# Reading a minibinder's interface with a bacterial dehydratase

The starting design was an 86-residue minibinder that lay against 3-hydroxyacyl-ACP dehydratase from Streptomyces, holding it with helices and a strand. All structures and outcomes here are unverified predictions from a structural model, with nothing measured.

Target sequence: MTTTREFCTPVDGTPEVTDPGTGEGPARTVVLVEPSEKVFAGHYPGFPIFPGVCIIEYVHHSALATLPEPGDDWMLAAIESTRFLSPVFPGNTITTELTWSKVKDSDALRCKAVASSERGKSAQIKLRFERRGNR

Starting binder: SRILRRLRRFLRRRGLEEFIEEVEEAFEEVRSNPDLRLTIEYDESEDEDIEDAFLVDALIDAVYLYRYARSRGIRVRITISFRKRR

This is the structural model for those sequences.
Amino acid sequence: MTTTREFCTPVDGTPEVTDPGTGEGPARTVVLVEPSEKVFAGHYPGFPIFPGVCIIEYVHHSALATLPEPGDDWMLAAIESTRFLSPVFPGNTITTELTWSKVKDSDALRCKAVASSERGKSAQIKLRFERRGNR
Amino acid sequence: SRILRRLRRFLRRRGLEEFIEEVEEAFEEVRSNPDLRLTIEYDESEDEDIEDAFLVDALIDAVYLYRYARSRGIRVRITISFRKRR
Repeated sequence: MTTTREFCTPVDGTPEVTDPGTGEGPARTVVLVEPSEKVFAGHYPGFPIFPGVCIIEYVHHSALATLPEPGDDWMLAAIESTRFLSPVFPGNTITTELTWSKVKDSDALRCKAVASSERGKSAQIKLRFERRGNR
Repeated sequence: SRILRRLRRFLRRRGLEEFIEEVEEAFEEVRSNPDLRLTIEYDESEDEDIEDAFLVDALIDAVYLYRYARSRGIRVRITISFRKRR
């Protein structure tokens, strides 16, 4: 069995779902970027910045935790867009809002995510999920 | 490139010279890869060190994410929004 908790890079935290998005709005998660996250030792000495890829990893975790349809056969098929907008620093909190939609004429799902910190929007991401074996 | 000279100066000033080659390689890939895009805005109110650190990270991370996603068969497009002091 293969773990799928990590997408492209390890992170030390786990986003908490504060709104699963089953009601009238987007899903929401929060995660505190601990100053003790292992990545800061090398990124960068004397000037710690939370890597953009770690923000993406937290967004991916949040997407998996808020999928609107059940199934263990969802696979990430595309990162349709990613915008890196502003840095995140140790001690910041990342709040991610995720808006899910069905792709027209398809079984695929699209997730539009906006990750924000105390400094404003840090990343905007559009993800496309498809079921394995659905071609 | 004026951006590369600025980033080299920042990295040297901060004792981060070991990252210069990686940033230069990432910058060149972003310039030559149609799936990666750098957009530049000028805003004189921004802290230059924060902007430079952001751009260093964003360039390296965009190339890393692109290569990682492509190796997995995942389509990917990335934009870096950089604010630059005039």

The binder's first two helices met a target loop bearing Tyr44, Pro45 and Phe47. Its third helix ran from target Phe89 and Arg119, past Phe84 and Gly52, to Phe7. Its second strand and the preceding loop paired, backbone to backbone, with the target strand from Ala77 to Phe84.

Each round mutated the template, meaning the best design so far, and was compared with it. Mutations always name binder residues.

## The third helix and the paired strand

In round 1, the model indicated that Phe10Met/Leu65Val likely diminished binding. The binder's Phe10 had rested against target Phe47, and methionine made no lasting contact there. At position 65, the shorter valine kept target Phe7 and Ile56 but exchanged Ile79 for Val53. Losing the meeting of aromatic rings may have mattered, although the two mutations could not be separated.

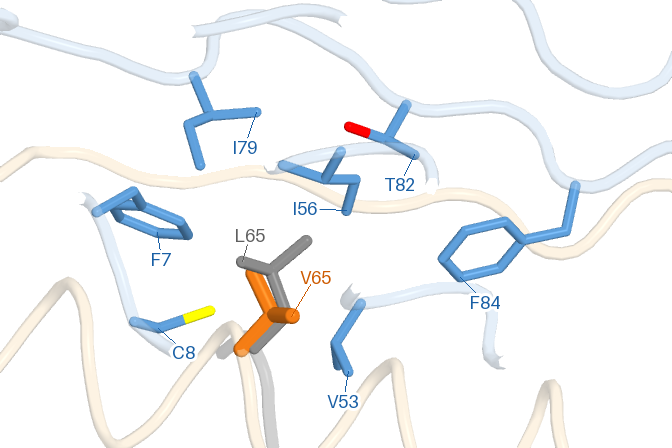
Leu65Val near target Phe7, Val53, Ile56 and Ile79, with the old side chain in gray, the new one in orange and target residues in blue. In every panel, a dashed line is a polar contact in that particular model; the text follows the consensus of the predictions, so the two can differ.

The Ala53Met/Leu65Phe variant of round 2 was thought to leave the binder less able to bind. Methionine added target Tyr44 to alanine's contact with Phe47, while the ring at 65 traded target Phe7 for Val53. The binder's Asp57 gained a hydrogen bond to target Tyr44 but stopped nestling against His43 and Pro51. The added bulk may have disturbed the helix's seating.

**The problem:** Copy every line above that holds the word "dehydratase".

**Response to this task:**
# Reading a minibinder's interface with a bacterial dehydratase
The starting design was an 86-residue minibinder that lay against 3-hydroxyacyl-ACP dehydratase from Streptomyces, holding it with helices and a strand. All structures and outcomes here are unverified predictions from a structural model, with nothing measured.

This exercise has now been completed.